Data for processing:
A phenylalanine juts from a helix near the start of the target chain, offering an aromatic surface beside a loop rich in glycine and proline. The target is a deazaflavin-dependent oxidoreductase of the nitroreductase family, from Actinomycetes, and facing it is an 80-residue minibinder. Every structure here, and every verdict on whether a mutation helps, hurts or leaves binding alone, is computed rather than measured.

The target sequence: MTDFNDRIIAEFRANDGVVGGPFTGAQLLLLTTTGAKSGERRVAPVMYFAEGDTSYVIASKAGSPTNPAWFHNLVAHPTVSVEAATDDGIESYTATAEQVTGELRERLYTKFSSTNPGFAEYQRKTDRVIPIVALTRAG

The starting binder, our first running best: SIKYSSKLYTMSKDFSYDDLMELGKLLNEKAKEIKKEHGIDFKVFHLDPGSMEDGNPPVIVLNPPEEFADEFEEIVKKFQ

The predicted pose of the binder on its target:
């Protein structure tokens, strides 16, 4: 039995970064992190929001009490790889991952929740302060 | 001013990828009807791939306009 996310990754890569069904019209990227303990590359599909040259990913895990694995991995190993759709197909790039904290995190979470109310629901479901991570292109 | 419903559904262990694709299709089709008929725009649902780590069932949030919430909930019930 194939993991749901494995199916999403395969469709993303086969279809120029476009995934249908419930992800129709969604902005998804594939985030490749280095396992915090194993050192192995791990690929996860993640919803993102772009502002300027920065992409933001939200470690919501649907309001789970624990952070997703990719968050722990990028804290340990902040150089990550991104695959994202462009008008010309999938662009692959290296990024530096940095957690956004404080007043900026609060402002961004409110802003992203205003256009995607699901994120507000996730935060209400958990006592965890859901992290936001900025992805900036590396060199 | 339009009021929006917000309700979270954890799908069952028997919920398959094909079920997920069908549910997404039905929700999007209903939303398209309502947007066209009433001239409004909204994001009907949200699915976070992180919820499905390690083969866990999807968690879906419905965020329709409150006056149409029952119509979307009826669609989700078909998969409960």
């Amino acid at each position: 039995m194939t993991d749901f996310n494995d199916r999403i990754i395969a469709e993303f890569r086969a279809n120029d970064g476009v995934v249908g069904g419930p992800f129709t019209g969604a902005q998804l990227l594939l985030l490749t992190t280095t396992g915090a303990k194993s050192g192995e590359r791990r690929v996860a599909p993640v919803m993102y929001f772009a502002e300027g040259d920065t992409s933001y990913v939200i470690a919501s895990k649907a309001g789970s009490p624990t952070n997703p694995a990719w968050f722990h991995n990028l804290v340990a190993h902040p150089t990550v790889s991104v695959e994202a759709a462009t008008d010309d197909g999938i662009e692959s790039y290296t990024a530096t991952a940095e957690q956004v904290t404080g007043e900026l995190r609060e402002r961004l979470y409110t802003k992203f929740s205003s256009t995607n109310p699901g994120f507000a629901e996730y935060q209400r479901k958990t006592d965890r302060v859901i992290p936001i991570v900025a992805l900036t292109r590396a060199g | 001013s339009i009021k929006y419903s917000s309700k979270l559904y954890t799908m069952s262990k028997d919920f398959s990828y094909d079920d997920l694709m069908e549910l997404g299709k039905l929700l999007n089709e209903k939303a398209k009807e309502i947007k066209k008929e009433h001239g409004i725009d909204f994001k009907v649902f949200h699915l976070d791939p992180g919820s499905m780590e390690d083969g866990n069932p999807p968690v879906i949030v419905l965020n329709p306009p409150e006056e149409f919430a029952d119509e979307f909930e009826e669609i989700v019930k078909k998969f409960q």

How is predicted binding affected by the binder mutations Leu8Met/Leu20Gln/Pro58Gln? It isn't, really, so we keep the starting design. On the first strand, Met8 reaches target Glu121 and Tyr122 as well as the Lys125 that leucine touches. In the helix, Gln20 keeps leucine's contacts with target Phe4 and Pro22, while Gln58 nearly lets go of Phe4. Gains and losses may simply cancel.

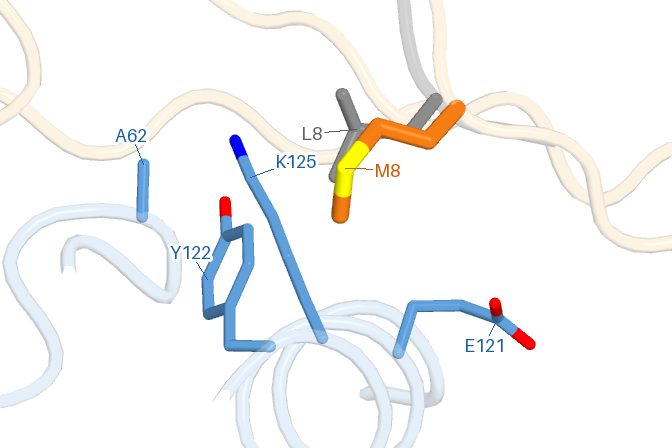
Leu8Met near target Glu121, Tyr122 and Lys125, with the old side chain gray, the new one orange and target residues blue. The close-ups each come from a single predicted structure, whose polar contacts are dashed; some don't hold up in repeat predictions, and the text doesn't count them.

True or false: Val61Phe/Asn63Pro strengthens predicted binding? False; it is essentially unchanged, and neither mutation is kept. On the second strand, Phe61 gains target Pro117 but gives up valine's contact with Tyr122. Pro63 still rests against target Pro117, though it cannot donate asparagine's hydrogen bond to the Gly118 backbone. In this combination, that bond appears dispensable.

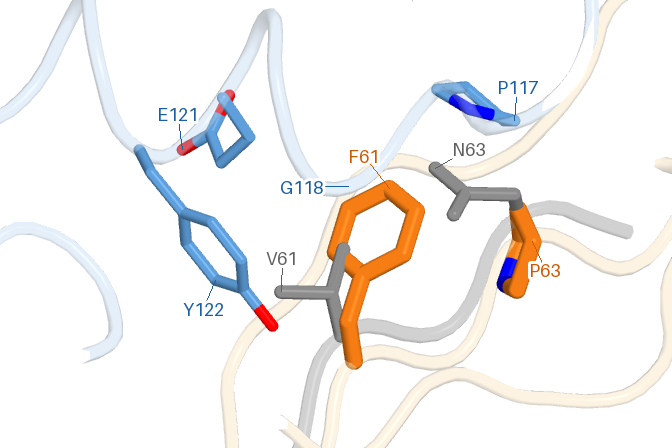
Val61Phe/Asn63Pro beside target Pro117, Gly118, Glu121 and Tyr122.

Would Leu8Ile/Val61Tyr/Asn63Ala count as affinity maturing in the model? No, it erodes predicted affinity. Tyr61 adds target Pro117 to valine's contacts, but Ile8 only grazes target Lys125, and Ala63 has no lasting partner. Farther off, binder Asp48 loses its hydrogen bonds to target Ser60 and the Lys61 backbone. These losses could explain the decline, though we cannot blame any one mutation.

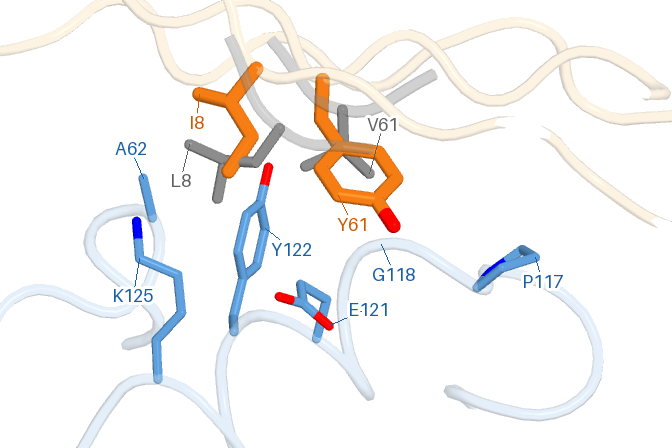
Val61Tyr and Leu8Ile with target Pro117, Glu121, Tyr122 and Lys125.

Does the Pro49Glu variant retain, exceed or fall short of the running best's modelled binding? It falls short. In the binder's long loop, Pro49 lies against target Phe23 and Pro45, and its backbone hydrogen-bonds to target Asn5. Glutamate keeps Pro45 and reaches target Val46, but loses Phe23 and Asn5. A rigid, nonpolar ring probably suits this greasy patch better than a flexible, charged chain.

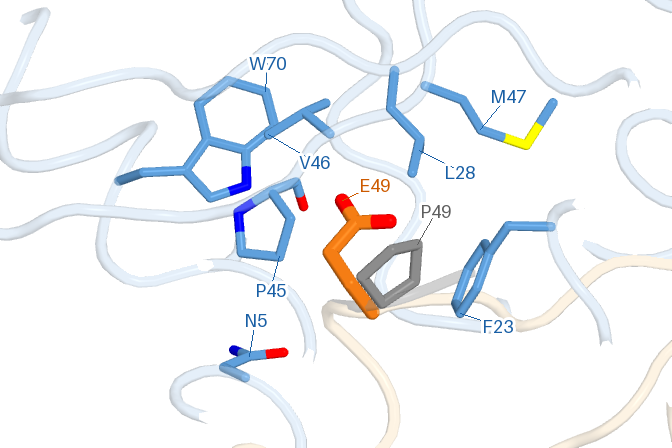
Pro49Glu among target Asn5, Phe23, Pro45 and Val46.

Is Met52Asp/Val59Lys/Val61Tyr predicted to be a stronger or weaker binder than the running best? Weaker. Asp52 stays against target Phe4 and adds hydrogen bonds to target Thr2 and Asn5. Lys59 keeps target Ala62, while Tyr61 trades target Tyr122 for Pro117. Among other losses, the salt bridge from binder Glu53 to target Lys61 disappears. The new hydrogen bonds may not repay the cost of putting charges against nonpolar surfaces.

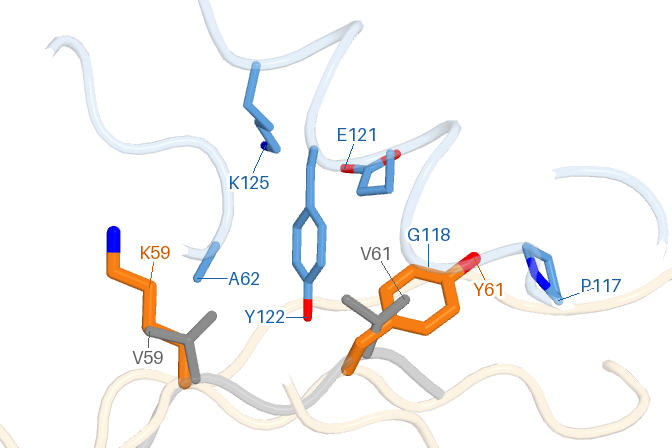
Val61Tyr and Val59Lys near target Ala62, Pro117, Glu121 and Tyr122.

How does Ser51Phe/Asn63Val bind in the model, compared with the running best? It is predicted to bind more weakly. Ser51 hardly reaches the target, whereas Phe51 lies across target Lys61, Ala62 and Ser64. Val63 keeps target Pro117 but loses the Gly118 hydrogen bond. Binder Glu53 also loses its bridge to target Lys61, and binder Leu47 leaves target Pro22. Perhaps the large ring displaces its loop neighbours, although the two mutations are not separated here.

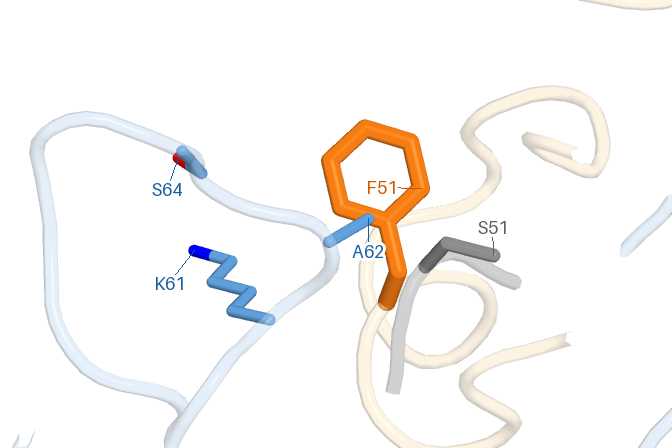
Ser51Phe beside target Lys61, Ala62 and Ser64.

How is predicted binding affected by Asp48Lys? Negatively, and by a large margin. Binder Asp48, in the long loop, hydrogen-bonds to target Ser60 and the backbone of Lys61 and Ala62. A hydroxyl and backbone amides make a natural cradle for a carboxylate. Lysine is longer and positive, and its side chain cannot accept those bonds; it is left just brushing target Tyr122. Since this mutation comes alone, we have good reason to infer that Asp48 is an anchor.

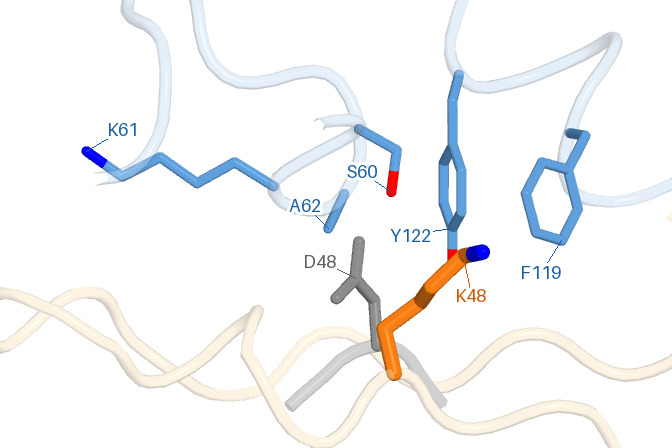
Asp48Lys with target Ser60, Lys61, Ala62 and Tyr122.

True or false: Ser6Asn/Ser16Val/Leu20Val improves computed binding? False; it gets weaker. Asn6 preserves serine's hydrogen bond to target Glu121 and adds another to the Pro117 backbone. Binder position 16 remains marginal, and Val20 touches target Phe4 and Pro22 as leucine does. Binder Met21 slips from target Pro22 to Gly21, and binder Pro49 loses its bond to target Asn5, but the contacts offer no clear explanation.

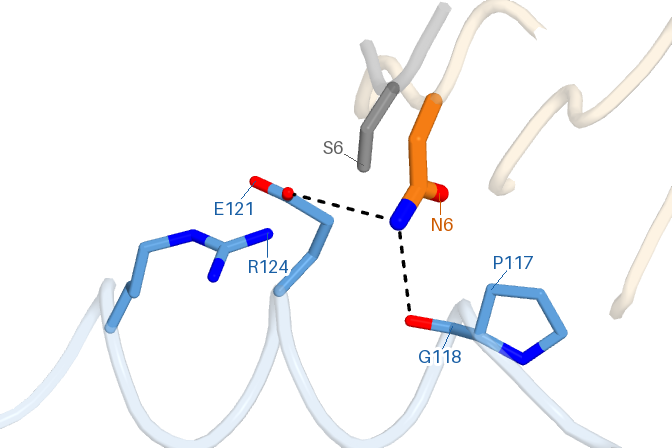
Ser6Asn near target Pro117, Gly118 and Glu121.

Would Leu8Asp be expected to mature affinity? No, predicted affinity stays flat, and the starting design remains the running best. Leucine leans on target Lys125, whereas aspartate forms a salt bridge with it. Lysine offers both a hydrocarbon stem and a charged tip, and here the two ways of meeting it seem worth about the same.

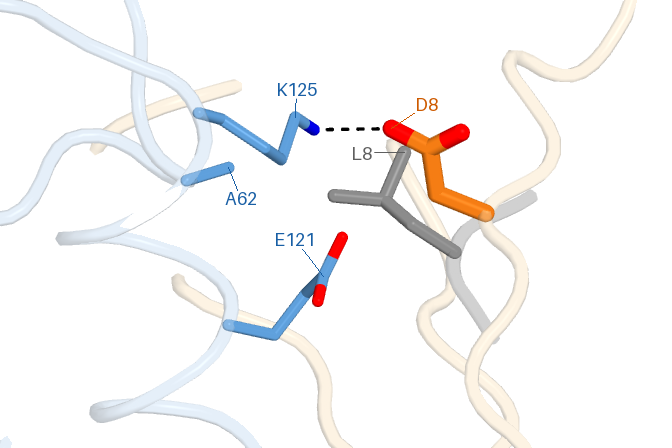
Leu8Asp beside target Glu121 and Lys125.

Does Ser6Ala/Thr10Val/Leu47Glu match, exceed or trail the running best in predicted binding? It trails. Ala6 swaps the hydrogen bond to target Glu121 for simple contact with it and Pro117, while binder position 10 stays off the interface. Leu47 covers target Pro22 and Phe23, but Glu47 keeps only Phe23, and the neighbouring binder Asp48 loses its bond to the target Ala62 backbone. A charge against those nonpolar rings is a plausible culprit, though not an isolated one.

Task to complete: Restate word for word every line from the one with "Leu8Met near target" up to and including the one with "Val61Tyr and Leu8Ile" in the records above, minus the pictures.

Worked solution:
Leu8Met near target Glu121, Tyr122 and Lys125, with the old side chain gray, the new one orange and target residues blue. The close-ups each come from a single predicted structure, whose polar contacts are dashed; some don't hold up in repeat predictions, and the text doesn't count them.

True or false: Val61Phe/Asn63Pro strengthens predicted binding? False; it is essentially unchanged, and neither mutation is kept. On the second strand, Phe61 gains target Pro117 but gives up valine's contact with Tyr122. Pro63 still rests against target Pro117, though it cannot donate asparagine's hydrogen bond to the Gly118 backbone. In this combination, that bond appears dispensable.

Val61Phe/Asn63Pro beside target Pro117, Gly118, Glu121 and Tyr122.

Would Leu8Ile/Val61Tyr/Asn63Ala count as affinity maturing in the model? No, it erodes predicted affinity. Tyr61 adds target Pro117 to valine's contacts, but Ile8 only grazes target Lys125, and Ala63 has no lasting partner. Farther off, binder Asp48 loses its hydrogen bonds to target Ser60 and the Lys61 backbone. These losses could explain the decline, though we cannot blame any one mutation.

Val61Tyr and Leu8Ile with target Pro117, Glu121, Tyr122 and Lys125.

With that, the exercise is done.